SAICI denies the existence of minimum contacts between itself and Louisiana and rejects the contention that it has availed itself of Louisiana's laws and protections. It claims that Plaintiff's argument that it has established minimum contacts by administering the Plan is one that has been rejected by the Seventh Circuit in Central States, Southeast and Southwest Areas Pension Fund v. Reimer Express World Corp. Reimer, however, is distinguishable. In Reimer, the Seventh Circuit affirmed the district court's dismissal of an action against foreign companies who together owned all the stock of a domestic corporation that administered an ERISA Plan. However, the court's finding that jurisdiction was lacking was based upon the court's determination that corporate affiliation cannot serve as a basis for personal jurisdiction. Here, in contrast, the Court is presented with a question as to whether personal jurisdiction exists over a foreign corporation that is directly administering an ERISA plan, rather than foreign companies once-removed from direct plan administration. Even though they each had partial ownership, the Reimer defendants did not have direct control over the subsidiary plan administrator; here, SAICI is itself the administrator.
See Rec. Doc. 39.
230 F.3d 934, 945-46 (7th Cir. 2000).
Id.
Id. at 945. Specifically, the court found that the corporations involved maintained separate financial records, the corporations did not exercise control over the subsidiary, and the company was not a mere "alter ego[]" of one of the administrators. Id.

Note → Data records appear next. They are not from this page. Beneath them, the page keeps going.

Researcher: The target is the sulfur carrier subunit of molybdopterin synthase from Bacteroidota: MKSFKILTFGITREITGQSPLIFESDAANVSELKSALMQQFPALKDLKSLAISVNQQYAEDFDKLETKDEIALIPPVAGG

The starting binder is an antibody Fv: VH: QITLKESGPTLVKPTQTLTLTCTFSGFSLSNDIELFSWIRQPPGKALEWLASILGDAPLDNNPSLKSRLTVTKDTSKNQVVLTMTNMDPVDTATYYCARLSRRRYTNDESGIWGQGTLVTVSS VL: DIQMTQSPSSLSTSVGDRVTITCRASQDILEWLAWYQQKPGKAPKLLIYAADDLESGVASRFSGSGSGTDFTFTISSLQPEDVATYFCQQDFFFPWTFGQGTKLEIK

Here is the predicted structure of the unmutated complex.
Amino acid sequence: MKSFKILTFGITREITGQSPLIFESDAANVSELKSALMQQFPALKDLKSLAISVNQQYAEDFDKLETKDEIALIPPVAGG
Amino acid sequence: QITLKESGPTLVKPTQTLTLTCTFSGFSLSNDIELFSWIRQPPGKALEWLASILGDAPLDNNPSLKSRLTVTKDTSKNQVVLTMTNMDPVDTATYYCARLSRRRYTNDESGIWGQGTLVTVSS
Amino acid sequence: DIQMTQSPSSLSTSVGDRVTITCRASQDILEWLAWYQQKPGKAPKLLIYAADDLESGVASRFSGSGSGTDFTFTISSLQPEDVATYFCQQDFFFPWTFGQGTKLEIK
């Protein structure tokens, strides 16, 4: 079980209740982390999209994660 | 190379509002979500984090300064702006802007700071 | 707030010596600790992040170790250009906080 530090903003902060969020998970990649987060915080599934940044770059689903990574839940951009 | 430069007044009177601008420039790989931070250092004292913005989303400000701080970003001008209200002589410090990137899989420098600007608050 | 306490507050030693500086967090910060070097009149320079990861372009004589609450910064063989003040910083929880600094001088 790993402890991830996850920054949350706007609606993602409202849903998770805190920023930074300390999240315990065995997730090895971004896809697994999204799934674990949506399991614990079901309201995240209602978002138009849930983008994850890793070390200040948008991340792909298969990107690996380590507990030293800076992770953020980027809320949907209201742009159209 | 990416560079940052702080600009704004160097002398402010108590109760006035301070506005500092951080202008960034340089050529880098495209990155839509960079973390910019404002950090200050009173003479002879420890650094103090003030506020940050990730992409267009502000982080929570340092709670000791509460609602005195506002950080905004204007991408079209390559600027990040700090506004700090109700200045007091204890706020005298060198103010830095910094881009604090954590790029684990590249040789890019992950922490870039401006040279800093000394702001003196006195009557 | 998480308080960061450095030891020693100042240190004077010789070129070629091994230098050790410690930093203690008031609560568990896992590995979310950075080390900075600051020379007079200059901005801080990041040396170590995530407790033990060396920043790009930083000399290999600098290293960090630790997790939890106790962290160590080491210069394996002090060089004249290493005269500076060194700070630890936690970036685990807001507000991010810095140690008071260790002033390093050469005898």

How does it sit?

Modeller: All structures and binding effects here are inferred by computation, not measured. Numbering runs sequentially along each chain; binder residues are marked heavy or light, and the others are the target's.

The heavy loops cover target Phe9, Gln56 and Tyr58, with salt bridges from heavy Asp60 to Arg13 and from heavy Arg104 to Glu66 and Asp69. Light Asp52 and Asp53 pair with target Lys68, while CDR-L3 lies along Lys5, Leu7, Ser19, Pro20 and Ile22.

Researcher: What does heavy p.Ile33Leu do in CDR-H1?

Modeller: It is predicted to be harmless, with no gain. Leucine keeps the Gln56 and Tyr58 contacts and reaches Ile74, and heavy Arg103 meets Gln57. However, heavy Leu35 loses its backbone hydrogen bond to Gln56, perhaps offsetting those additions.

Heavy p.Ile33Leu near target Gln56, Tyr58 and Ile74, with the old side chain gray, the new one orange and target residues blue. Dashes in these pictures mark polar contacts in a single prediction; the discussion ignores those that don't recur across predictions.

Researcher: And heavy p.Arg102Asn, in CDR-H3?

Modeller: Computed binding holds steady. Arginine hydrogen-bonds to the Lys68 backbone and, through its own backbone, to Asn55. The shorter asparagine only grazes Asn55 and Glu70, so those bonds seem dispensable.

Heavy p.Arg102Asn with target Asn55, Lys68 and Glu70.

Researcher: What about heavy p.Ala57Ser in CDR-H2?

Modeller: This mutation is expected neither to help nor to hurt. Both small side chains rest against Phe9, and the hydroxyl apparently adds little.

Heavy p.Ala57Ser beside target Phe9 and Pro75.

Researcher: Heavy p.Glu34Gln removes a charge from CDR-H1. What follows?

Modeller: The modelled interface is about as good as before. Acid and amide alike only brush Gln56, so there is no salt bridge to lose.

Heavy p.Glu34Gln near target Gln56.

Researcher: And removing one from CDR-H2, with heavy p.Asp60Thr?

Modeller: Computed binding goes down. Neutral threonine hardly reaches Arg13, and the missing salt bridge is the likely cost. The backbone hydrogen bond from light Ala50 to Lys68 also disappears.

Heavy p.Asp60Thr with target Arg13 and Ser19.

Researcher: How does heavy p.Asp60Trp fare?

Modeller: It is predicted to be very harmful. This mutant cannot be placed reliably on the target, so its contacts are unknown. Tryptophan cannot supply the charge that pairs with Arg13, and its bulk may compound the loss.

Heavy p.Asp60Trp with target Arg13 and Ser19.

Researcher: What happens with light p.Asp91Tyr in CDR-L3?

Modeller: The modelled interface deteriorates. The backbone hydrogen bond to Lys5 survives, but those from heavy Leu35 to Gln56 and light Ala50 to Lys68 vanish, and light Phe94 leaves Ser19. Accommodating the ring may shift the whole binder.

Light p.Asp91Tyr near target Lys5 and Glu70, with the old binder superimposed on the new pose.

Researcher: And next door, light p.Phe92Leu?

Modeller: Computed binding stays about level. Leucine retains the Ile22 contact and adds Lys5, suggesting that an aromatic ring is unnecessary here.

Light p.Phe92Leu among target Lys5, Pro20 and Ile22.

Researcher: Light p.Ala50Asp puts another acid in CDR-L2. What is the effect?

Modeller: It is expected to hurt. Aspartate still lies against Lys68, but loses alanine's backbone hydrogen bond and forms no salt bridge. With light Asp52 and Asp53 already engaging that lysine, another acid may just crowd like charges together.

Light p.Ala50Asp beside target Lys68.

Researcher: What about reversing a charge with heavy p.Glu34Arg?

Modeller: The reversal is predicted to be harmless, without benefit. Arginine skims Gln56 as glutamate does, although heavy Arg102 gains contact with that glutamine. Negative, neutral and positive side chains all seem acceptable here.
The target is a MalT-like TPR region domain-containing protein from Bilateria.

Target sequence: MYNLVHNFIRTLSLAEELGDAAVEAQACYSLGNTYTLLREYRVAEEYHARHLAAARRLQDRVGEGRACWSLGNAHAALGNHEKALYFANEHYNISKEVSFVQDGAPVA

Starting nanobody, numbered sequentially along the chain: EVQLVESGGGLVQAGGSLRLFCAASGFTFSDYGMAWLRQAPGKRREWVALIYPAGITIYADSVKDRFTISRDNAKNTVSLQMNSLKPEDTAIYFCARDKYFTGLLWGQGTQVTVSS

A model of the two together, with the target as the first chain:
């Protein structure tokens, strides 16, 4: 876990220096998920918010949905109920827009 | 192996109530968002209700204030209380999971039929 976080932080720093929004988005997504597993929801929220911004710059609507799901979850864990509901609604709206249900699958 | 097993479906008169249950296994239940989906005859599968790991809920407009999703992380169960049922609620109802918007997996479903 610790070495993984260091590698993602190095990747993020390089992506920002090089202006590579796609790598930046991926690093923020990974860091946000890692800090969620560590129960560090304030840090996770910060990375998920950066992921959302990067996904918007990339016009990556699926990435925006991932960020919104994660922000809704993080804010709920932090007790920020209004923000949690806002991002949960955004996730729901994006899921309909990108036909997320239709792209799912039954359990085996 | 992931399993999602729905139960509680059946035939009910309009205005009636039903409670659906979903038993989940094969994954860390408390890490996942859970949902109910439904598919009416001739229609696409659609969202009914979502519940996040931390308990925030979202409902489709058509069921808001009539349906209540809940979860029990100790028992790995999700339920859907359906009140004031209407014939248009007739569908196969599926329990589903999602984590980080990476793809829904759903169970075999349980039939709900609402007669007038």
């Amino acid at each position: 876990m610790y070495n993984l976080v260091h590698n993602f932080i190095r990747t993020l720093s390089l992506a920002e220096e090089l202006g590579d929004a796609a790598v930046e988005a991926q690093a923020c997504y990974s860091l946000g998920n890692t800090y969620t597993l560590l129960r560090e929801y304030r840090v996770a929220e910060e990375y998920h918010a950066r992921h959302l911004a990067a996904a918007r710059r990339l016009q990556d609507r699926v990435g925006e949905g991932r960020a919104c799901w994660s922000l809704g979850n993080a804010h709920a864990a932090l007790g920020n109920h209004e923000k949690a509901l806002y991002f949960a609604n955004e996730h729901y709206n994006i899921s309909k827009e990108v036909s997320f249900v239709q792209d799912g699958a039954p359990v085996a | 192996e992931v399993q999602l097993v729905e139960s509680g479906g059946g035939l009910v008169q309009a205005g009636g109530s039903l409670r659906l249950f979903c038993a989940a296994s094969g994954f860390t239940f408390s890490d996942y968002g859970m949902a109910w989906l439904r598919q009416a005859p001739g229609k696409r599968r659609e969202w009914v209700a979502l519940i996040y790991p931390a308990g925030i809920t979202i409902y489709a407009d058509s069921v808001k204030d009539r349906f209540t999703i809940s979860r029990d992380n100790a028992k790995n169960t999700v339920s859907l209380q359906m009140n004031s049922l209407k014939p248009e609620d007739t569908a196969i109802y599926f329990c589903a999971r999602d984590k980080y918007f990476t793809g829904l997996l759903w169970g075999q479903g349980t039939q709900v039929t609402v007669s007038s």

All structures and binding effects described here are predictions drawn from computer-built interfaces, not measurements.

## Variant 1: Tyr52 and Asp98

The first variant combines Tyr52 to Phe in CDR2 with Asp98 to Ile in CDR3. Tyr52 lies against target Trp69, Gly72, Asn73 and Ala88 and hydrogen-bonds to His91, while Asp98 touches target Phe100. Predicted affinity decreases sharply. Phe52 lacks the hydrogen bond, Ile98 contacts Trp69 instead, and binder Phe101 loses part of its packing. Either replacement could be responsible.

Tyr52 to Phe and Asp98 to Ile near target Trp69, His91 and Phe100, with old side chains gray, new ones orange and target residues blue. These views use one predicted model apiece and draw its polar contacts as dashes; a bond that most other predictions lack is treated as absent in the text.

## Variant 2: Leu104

Furthermore, district courts within the Fifth Circuit have found personal jurisdiction to exist over administrators of health insurance plans. In Sanders v. State Street Bank and Trust Company, the District Court for the Southern District of Texas found personal jurisdiction to exist over a plan administrator whose principal place of business was located outside of the state. There, the court found that the defendant-administrator's actions of sending statements to savings plan participants in the state, mailing checks and promissory notes to state residents, and providing a toll-free number were sufficient to establish minimum contacts with the state of Texas. The court went further, claiming that the administrator "possessed sufficient minimum contacts with this state simply by virtue of being plan administrator," and found that jurisdiction was appropriate because actions taken to administer the plan had a "real and important effect in Texas." Similarly, in a case decided in the Eastern District of Louisiana, the court found personal jurisdiction to exist over a Chinese manufacturing company because it purposely directed in-state and out-of-state activities at the forum with the "aim of establishing a long-term association" with a resident of the forum state and, therefore, it reasonably should have expected to litigate in Louisiana. The court found the Chinese company's anticipated future business relationship to be a significant factor in establishing sufficient minimum contacts.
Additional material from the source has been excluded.